Status keanggotaan PT EVI di Asosiasi Layanan Urun Dana Indonesia (ALUDI) juga telah dicabut. Rangkaian temuan tersebut kemudian menjadi dasar Satgas PASTI untuk menghentikan kegiatan usaha perusahaan.
Aplikasi dan Tautan Akan Diblokir
Penghentian kegiatan tidak berhenti pada imbauan kepada masyarakat untuk berhati-hati. Satgas PASTI menyatakan akan memblokir akses aplikasi dan/atau tautan atau URL yang terkait dengan PT EVI.
“Satgas PASTI telah menghentikan kegiatan PT EVI serta akan melakukan pemblokiran akses terhadap aplikasi dan/atau tautan (URL) terkait serta akan berkoordinasi dengan aparat penegak hukum untuk proses penindakan lebih lanjut,” ujar Satgas PASTI. Koordinasi dengan aparat penegak hukum juga akan dilakukan untuk proses penindakan lanjutan.
Sebelum kegiatan dihentikan, PT EVI disebut mengklaim sedang dalam proses pengurusan izin di OJK saat menawarkan produknya. OJK menegaskan bahwa proses pengurusan izin tidak sama dengan telah memiliki izin.
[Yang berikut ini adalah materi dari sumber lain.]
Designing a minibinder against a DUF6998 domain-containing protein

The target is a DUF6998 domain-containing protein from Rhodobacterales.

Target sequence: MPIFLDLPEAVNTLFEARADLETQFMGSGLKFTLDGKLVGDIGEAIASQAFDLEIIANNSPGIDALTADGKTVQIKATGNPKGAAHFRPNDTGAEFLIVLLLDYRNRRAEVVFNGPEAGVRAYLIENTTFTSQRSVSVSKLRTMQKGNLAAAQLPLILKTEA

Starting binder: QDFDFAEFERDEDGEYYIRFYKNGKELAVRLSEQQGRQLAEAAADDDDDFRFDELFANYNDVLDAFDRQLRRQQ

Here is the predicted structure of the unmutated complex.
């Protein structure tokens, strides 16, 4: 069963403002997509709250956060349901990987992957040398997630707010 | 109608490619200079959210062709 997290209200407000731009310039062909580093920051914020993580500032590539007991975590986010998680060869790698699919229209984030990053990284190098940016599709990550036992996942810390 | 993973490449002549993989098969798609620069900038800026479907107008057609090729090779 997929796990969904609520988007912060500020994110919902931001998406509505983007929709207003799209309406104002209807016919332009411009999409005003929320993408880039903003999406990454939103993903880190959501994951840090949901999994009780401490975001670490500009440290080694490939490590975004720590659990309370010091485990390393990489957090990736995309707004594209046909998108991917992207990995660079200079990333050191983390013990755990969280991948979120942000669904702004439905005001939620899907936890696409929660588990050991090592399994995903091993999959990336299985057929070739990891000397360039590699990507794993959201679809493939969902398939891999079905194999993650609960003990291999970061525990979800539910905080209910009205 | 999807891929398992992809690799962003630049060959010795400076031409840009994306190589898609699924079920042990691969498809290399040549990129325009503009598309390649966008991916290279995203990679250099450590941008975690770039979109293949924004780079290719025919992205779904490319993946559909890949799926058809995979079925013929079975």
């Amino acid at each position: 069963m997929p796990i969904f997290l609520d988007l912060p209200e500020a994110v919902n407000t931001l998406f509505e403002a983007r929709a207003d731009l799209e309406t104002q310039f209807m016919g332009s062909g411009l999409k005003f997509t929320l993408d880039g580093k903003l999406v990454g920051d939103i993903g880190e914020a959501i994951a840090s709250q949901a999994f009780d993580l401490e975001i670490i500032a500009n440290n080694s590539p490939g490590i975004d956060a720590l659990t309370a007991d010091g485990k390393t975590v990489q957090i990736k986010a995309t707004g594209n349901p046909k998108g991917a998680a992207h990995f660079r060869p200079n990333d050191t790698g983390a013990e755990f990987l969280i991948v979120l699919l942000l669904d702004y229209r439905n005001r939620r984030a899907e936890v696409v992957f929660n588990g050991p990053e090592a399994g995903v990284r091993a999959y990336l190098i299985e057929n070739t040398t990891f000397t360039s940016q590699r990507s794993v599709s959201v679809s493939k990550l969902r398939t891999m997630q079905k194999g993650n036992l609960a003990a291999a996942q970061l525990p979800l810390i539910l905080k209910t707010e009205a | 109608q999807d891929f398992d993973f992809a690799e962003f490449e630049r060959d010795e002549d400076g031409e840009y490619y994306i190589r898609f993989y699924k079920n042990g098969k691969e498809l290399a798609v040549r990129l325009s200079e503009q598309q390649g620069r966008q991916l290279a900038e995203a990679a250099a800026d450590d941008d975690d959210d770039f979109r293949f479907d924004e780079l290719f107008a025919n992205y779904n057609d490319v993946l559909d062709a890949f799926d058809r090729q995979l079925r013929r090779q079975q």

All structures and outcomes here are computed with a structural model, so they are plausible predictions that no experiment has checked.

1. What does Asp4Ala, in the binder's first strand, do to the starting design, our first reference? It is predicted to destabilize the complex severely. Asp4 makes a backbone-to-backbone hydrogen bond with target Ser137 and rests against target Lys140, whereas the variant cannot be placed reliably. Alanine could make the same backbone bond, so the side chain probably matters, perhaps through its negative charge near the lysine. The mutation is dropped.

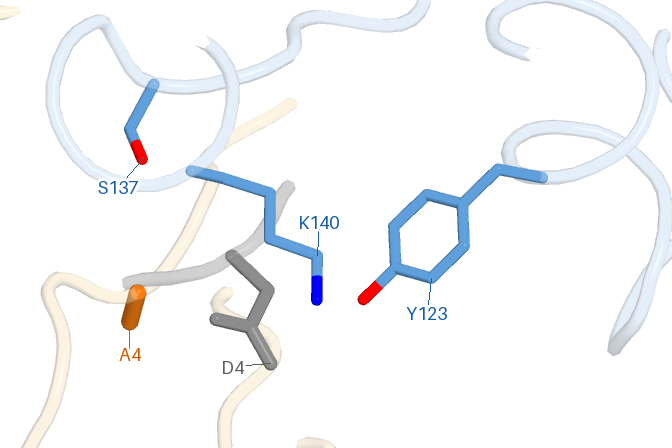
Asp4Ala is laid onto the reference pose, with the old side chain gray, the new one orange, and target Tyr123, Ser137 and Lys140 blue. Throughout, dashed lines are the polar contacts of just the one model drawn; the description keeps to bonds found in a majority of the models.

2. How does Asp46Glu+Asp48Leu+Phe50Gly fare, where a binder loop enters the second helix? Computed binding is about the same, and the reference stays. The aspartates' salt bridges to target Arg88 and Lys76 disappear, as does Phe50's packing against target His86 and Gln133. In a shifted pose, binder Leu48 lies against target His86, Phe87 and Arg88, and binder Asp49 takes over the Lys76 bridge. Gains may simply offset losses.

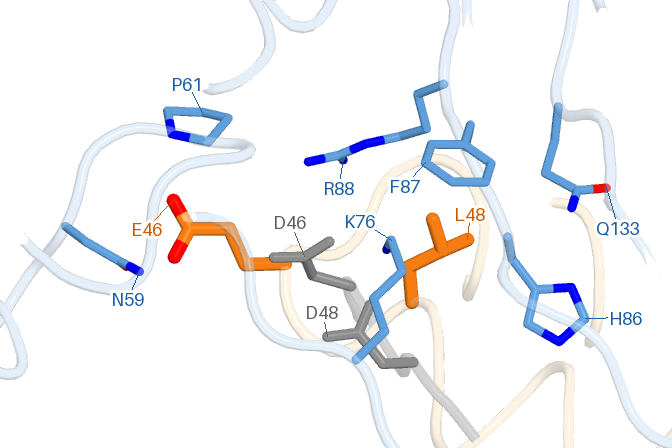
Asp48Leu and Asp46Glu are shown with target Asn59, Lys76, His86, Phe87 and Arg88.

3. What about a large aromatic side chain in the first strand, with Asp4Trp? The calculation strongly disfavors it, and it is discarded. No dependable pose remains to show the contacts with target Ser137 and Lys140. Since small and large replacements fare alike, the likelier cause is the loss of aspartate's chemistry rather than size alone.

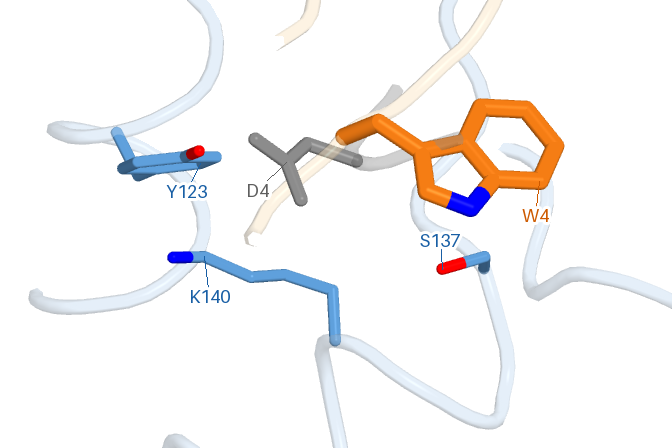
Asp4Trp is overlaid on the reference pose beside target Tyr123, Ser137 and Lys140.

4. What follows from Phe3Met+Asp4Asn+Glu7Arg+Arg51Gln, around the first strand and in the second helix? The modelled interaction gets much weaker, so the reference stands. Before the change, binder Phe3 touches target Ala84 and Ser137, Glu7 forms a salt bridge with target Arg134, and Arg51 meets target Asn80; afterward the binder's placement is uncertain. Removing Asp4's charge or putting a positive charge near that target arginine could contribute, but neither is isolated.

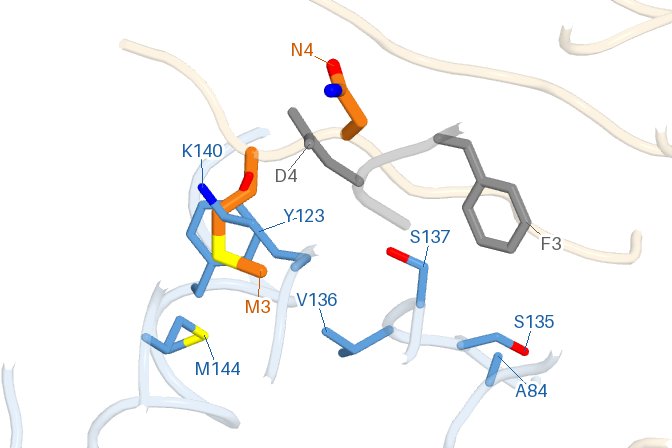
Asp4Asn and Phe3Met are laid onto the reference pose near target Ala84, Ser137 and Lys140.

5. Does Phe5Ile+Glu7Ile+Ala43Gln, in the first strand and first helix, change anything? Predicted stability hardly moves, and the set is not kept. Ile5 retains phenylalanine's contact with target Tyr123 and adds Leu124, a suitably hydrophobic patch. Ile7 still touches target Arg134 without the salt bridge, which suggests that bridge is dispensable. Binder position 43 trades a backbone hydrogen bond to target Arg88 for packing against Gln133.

Waspadai Janji Keuntungan dalam Penawaran Investasi
OJK mengimbau masyarakat untuk tetap waspada terhadap penawaran investasi yang mengatasnamakan proses perizinan di lembaga tersebut. Kehati-hatian juga diperlukan terhadap pihak yang menjanjikan keuntungan tertentu melalui penawaran investasi.
Masyarakat yang merasa dirugikan diminta segera melaporkan kasus ini kepada aparat penegak hukum setempat. Pelaporan tersebut diharapkan dapat membantu mempercepat proses penanganan.
Untuk menyampaikan indikasi investasi ilegal atau pinjaman online ilegal, masyarakat dapat menghubungi Kontak OJK 157. Pengaduan juga dapat disampaikan melalui WhatsApp 081157157157, email [email protected], maupun kanal Satgas PASTI.